------ Dataset extract ------

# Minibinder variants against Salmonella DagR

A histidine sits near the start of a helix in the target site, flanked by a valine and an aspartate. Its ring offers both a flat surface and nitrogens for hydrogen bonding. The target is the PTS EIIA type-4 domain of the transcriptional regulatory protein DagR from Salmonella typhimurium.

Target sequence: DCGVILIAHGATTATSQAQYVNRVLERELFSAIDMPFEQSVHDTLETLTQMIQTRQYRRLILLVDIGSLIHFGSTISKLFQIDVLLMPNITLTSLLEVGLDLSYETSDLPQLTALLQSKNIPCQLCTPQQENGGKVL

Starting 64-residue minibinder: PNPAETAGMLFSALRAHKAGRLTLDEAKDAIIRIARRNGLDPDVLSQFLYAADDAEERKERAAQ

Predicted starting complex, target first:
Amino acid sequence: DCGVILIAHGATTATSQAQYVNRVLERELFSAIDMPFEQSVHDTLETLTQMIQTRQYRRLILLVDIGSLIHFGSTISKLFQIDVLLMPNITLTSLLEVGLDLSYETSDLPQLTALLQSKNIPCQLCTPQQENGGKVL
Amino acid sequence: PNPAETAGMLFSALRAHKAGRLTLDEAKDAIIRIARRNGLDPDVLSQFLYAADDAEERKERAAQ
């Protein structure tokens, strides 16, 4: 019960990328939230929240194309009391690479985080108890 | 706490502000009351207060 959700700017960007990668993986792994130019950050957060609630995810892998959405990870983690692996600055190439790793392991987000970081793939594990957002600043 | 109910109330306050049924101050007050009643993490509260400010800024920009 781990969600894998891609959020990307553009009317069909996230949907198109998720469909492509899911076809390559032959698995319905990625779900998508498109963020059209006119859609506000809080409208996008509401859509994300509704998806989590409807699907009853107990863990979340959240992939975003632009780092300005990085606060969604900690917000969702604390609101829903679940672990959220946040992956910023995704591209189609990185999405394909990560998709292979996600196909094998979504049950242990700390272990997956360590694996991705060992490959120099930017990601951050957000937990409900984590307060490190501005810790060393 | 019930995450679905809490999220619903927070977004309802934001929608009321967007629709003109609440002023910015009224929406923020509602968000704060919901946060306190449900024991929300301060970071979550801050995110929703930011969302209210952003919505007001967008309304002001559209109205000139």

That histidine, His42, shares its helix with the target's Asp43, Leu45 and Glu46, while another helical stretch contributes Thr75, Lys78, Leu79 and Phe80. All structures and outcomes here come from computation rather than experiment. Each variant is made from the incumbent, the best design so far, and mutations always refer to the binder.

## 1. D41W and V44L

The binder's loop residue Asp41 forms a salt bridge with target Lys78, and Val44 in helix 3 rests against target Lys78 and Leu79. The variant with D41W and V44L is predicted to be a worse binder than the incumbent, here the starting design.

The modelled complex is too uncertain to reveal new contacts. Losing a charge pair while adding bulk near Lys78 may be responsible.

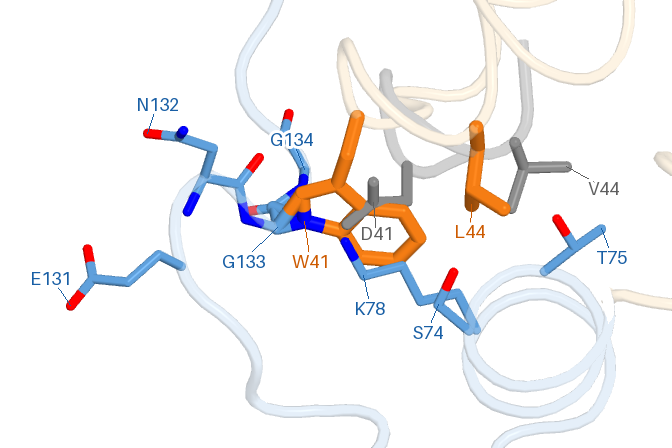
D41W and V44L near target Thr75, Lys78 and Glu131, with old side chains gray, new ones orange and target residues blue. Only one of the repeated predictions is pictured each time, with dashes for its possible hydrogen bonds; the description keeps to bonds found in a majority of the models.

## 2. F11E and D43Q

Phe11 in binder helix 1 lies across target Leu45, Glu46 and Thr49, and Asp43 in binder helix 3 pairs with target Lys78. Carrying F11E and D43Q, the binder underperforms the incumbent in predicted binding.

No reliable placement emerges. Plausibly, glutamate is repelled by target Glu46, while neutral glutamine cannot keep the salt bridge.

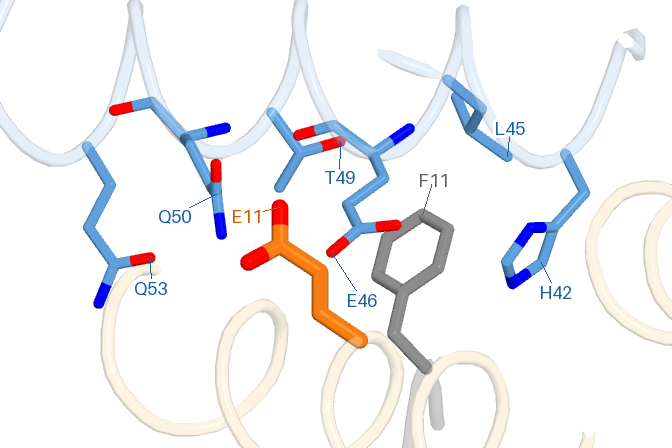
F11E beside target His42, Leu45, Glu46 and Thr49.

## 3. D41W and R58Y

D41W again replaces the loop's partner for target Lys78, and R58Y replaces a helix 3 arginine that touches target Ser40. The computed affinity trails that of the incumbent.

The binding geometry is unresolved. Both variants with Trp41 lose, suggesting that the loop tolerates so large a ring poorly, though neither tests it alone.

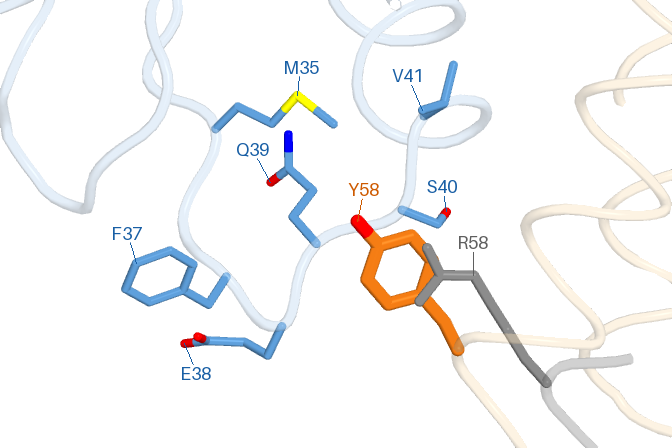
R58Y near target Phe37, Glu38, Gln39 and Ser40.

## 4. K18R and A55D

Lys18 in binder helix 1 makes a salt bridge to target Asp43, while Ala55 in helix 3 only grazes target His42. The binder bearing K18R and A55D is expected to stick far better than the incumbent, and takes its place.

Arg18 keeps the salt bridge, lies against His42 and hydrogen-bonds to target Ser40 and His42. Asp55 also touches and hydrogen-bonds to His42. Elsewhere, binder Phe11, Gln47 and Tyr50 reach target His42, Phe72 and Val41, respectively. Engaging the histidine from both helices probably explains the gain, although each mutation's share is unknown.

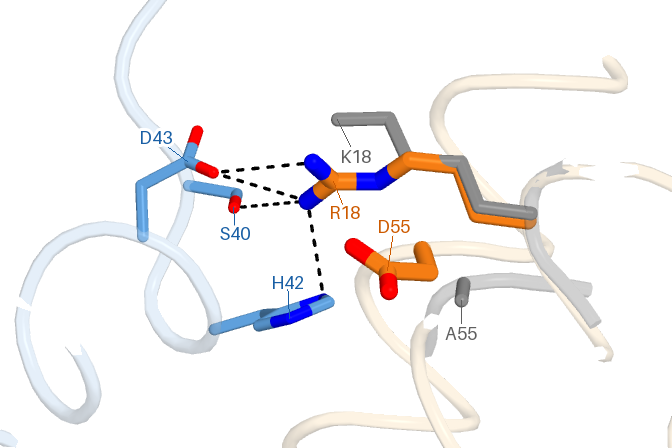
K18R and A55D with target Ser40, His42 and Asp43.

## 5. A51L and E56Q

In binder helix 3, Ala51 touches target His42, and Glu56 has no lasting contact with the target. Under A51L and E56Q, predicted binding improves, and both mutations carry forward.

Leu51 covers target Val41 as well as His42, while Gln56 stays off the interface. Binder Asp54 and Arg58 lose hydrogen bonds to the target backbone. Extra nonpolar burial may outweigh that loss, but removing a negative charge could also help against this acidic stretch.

------

__Exercise description__. Extract the text of all the records above verbatim, excluding pictures.

__Task answer__.
# Minibinder variants against Salmonella DagR

A histidine sits near the start of a helix in the target site, flanked by a valine and an aspartate. Its ring offers both a flat surface and nitrogens for hydrogen bonding. The target is the PTS EIIA type-4 domain of the transcriptional regulatory protein DagR from Salmonella typhimurium.

Target sequence: DCGVILIAHGATTATSQAQYVNRVLERELFSAIDMPFEQSVHDTLETLTQMIQTRQYRRLILLVDIGSLIHFGSTISKLFQIDVLLMPNITLTSLLEVGLDLSYETSDLPQLTALLQSKNIPCQLCTPQQENGGKVL

Starting 64-residue minibinder: PNPAETAGMLFSALRAHKAGRLTLDEAKDAIIRIARRNGLDPDVLSQFLYAADDAEERKERAAQ

Predicted starting complex, target first:
Amino acid sequence: DCGVILIAHGATTATSQAQYVNRVLERELFSAIDMPFEQSVHDTLETLTQMIQTRQYRRLILLVDIGSLIHFGSTISKLFQIDVLLMPNITLTSLLEVGLDLSYETSDLPQLTALLQSKNIPCQLCTPQQENGGKVL
Amino acid sequence: PNPAETAGMLFSALRAHKAGRLTLDEAKDAIIRIARRNGLDPDVLSQFLYAADDAEERKERAAQ
């Protein structure tokens, strides 16, 4: 019960990328939230929240194309009391690479985080108890 | 706490502000009351207060 959700700017960007990668993986792994130019950050957060609630995810892998959405990870983690692996600055190439790793392991987000970081793939594990957002600043 | 109910109330306050049924101050007050009643993490509260400010800024920009 781990969600894998891609959020990307553009009317069909996230949907198109998720469909492509899911076809390559032959698995319905990625779900998508498109963020059209006119859609506000809080409208996008509401859509994300509704998806989590409807699907009853107990863990979340959240992939975003632009780092300005990085606060969604900690917000969702604390609101829903679940672990959220946040992956910023995704591209189609990185999405394909990560998709292979996600196909094998979504049950242990700390272990997956360590694996991705060992490959120099930017990601951050957000937990409900984590307060490190501005810790060393 | 019930995450679905809490999220619903927070977004309802934001929608009321967007629709003109609440002023910015009224929406923020509602968000704060919901946060306190449900024991929300301060970071979550801050995110929703930011969302209210952003919505007001967008309304002001559209109205000139």

That histidine, His42, shares its helix with the target's Asp43, Leu45 and Glu46, while another helical stretch contributes Thr75, Lys78, Leu79 and Phe80. All structures and outcomes here come from computation rather than experiment. Each variant is made from the incumbent, the best design so far, and mutations always refer to the binder.

## 1. D41W and V44L

The binder's loop residue Asp41 forms a salt bridge with target Lys78, and Val44 in helix 3 rests against target Lys78 and Leu79. The variant with D41W and V44L is predicted to be a worse binder than the incumbent, here the starting design.

The modelled complex is too uncertain to reveal new contacts. Losing a charge pair while adding bulk near Lys78 may be responsible.

D41W and V44L near target Thr75, Lys78 and Glu131, with old side chains gray, new ones orange and target residues blue. Only one of the repeated predictions is pictured each time, with dashes for its possible hydrogen bonds; the description keeps to bonds found in a majority of the models.

## 2. F11E and D43Q

Phe11 in binder helix 1 lies across target Leu45, Glu46 and Thr49, and Asp43 in binder helix 3 pairs with target Lys78. Carrying F11E and D43Q, the binder underperforms the incumbent in predicted binding.

No reliable placement emerges. Plausibly, glutamate is repelled by target Glu46, while neutral glutamine cannot keep the salt bridge.

F11E beside target His42, Leu45, Glu46 and Thr49.

## 3. D41W and R58Y

D41W again replaces the loop's partner for target Lys78, and R58Y replaces a helix 3 arginine that touches target Ser40. The computed affinity trails that of the incumbent.

The binding geometry is unresolved. Both variants with Trp41 lose, suggesting that the loop tolerates so large a ring poorly, though neither tests it alone.

R58Y near target Phe37, Glu38, Gln39 and Ser40.

## 4. K18R and A55D

Lys18 in binder helix 1 makes a salt bridge to target Asp43, while Ala55 in helix 3 only grazes target His42. The binder bearing K18R and A55D is expected to stick far better than the incumbent, and takes its place.

Arg18 keeps the salt bridge, lies against His42 and hydrogen-bonds to target Ser40 and His42. Asp55 also touches and hydrogen-bonds to His42. Elsewhere, binder Phe11, Gln47 and Tyr50 reach target His42, Phe72 and Val41, respectively. Engaging the histidine from both helices probably explains the gain, although each mutation's share is unknown.

K18R and A55D with target Ser40, His42 and Asp43.

## 5. A51L and E56Q

In binder helix 3, Ala51 touches target His42, and Glu56 has no lasting contact with the target. Under A51L and E56Q, predicted binding improves, and both mutations carry forward.

Leu51 covers target Val41 as well as His42, while Gln56 stays off the interface. Binder Asp54 and Arg58 lose hydrogen bonds to the target backbone. Extra nonpolar burial may outweigh that loss, but removing a negative charge could also help against this acidic stretch.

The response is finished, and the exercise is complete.